■ Work item
Once you find the line with "Numbering runs sequentially" in the entries below, return exactly every line from it through the line with "The computed verdict".

(Data extracted from a collection)
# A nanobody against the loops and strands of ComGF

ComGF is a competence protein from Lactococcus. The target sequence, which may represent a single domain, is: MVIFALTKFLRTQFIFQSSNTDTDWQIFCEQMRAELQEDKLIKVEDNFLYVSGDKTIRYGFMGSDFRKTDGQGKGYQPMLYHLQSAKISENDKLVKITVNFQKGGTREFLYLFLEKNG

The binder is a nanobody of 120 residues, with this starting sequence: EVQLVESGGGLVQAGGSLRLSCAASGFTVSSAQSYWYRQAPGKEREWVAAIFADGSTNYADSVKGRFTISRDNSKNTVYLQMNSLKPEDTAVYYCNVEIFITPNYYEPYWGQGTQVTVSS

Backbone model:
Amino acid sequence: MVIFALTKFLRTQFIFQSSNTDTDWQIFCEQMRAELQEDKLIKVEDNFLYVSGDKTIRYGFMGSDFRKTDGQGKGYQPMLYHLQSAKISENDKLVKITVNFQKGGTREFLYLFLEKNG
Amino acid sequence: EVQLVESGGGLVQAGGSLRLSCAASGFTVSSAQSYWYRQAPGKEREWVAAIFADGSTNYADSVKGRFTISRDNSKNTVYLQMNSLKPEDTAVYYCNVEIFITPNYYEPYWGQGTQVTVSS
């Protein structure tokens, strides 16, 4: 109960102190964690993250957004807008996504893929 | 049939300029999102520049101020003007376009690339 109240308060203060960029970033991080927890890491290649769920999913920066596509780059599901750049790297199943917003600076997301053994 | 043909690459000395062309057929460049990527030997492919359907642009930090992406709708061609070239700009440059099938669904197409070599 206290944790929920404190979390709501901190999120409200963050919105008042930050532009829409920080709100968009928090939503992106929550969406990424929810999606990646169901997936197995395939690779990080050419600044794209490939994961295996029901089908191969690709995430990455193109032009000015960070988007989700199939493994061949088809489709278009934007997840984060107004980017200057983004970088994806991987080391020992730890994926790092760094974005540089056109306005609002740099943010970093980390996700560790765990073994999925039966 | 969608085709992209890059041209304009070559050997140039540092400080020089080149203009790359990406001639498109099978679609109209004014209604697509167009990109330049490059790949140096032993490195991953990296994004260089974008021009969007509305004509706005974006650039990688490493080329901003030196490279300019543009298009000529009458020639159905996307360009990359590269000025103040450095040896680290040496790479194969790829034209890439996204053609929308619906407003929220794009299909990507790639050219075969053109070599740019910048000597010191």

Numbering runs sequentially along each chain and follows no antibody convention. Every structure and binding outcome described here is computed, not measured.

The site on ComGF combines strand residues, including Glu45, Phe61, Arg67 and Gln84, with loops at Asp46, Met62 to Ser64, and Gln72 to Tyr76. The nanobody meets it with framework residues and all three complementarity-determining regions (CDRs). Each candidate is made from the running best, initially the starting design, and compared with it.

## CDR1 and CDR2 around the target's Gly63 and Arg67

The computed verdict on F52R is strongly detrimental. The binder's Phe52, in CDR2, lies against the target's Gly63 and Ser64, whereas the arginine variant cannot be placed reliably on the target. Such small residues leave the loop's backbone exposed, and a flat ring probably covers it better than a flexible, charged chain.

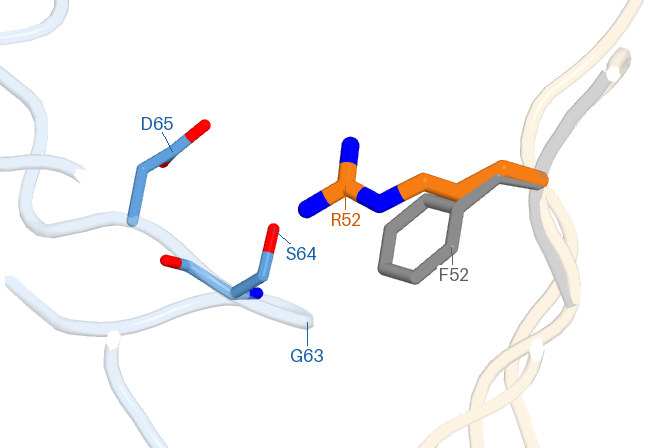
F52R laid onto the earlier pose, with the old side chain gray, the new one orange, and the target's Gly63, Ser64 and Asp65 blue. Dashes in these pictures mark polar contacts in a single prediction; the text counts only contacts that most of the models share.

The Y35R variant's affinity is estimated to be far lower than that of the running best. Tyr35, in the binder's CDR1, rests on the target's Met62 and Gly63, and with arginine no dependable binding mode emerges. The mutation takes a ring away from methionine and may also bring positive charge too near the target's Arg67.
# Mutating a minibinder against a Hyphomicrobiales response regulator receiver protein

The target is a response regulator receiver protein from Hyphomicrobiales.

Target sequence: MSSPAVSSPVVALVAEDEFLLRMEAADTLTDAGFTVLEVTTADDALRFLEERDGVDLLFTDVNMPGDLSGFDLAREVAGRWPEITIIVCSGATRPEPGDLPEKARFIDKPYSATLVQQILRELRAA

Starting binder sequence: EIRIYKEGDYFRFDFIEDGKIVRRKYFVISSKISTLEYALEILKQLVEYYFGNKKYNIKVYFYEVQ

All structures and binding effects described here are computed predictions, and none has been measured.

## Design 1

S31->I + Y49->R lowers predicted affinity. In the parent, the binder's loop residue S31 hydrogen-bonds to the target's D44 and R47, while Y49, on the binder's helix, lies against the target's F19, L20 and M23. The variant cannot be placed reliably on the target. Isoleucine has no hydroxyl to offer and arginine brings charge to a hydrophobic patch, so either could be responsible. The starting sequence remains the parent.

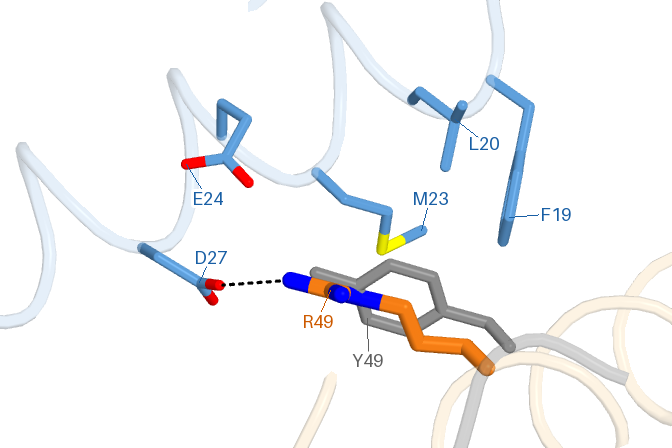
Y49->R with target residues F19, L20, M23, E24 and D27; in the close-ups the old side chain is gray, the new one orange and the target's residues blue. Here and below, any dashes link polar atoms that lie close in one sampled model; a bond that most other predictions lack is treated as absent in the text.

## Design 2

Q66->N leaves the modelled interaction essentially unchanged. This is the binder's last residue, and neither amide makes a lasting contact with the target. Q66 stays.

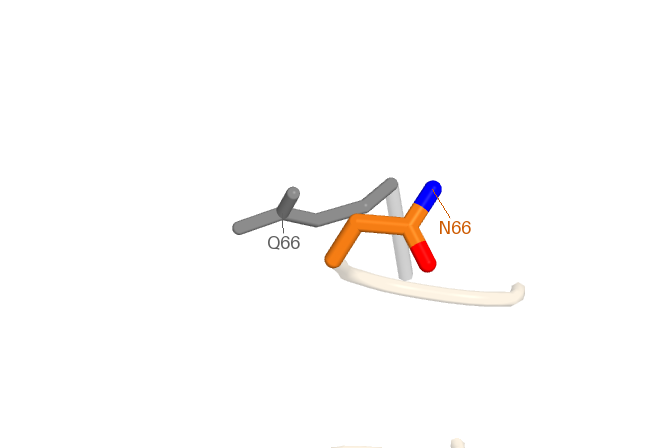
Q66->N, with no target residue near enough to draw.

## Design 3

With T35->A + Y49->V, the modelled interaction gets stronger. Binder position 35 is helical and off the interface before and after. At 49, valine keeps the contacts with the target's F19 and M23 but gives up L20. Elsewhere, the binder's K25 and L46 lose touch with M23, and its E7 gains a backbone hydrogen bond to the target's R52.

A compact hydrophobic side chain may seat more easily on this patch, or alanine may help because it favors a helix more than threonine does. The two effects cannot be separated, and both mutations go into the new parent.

■ Reply
Numbering runs sequentially along each chain and follows no antibody convention. Every structure and binding outcome described here is computed, not measured.

The site on ComGF combines strand residues, including Glu45, Phe61, Arg67 and Gln84, with loops at Asp46, Met62 to Ser64, and Gln72 to Tyr76. The nanobody meets it with framework residues and all three complementarity-determining regions (CDRs). Each candidate is made from the running best, initially the starting design, and compared with it.

## CDR1 and CDR2 around the target's Gly63 and Arg67

The computed verdict on F52R is strongly detrimental. The binder's Phe52, in CDR2, lies against the target's Gly63 and Ser64, whereas the arginine variant cannot be placed reliably on the target. Such small residues leave the loop's backbone exposed, and a flat ring probably covers it better than a flexible, charged chain.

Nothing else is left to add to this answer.